Pas de discrimination
Admettons qu'on me donne le choix. Admettons que j'aime bien le Québec,
et que je sois ravie de crécher à Montréal. Admettons
aussi que j'aime bien le Canada. Bref, mettons que d'une façon générale,
je suis bien heureuse d'être contente et que jusqu'à la semaine
dernière, je ne m'étais jamais demandé quelle était
mon identité métaphysique. Le mec du bureau de l'Étiquettage
National m'appelle et me demande: « Êtes-vous-tu
Québécoise, madame? »
Euh, ben... j'sais pas. Qu'est-ce que ça change?

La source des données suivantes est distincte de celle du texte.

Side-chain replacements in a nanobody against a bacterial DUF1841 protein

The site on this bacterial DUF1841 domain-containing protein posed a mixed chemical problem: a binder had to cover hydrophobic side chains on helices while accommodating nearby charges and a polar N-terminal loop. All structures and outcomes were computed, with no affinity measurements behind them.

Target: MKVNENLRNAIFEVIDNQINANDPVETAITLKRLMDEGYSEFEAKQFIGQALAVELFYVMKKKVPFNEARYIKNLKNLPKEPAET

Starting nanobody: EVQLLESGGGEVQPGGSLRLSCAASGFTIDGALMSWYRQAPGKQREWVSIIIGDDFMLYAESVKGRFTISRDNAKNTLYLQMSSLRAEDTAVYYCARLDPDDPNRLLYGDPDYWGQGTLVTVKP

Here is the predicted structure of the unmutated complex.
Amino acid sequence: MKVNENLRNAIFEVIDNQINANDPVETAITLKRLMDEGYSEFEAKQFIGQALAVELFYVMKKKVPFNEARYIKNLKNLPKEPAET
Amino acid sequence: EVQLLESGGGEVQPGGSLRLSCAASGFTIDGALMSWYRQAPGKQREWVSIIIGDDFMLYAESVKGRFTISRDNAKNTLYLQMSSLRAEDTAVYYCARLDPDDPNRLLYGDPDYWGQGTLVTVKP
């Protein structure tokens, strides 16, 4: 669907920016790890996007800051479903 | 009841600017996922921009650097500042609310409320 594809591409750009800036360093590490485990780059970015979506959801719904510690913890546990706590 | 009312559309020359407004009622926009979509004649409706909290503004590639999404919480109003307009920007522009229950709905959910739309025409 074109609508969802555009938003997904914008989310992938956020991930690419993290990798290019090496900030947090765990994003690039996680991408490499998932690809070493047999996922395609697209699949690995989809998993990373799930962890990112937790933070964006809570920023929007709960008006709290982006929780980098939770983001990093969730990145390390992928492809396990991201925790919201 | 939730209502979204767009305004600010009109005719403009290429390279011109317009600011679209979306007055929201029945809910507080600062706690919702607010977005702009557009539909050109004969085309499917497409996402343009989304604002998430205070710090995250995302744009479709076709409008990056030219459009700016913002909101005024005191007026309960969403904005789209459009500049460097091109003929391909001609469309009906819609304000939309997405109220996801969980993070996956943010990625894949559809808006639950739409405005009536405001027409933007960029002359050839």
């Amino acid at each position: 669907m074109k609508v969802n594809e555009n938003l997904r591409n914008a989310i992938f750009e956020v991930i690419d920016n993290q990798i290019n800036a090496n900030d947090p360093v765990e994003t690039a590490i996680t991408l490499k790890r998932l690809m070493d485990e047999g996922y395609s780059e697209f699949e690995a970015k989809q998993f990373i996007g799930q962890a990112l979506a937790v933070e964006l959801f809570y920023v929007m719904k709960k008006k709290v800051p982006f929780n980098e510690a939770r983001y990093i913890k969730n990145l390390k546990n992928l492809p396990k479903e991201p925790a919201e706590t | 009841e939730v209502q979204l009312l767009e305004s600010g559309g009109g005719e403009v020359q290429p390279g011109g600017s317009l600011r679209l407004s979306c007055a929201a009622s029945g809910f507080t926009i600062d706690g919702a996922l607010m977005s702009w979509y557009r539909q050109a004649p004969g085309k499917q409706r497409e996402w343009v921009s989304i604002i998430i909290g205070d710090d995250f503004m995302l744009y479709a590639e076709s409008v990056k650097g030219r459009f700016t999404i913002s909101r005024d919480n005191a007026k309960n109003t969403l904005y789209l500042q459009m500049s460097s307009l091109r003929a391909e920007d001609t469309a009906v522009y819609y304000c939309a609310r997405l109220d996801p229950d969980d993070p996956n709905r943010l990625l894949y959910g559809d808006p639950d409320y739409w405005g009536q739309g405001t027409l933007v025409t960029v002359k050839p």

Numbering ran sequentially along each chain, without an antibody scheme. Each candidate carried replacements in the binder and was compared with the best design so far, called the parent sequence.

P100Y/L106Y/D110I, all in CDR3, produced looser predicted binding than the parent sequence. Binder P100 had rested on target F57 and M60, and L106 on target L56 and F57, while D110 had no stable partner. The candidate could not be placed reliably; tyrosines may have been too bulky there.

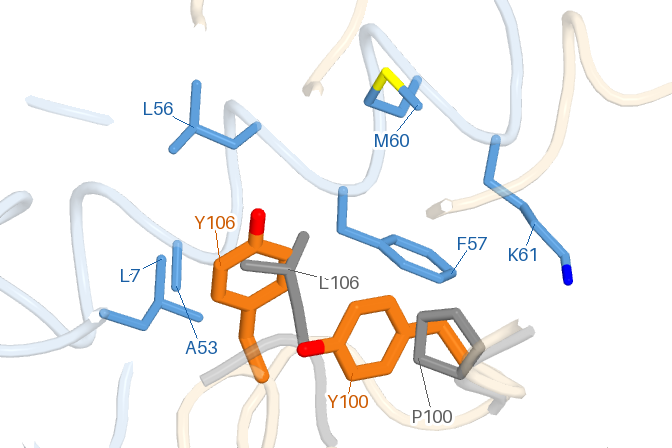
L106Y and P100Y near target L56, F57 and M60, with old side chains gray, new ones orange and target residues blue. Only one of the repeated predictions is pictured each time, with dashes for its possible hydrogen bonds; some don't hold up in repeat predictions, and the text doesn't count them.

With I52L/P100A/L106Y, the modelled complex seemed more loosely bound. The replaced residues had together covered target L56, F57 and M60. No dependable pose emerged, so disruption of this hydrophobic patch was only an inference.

« Voyez-vous, si vous choisissez le Québec, vous
êtes officiellement Québécoise. Mais choisir le Québec
a un prix – que vous considérez raisonnable j'en suis convaincu
– et ce prix, c'est un taux d'imposition presque intolérable. Alors,
on vous inscrit comme Québécoise? Vous allez recevoir par
la poste votre écusson que vous pourrez porter au Festival Juste
Pour Rire ainsi que le t-shirt officiel du CCPQ (le Club des Citrons Pressés
du Québec).»
(...)
Voyez le problème? Pensez-vous que le titre de Québécois
deviendrait un best-seller? Pas si on laisse les gens choisir, si vous
voulez mon avis – et zut pour les conditions gagnantes. C'est peut-être
bien pour cette raison que Lucien Bouchard a pris la peine de préciser,
et à plusieurs reprises S.V.P., que « tout le
monde est Québécois, sans exception. »
Pas de zigonnage. Tout le monde passe au cash.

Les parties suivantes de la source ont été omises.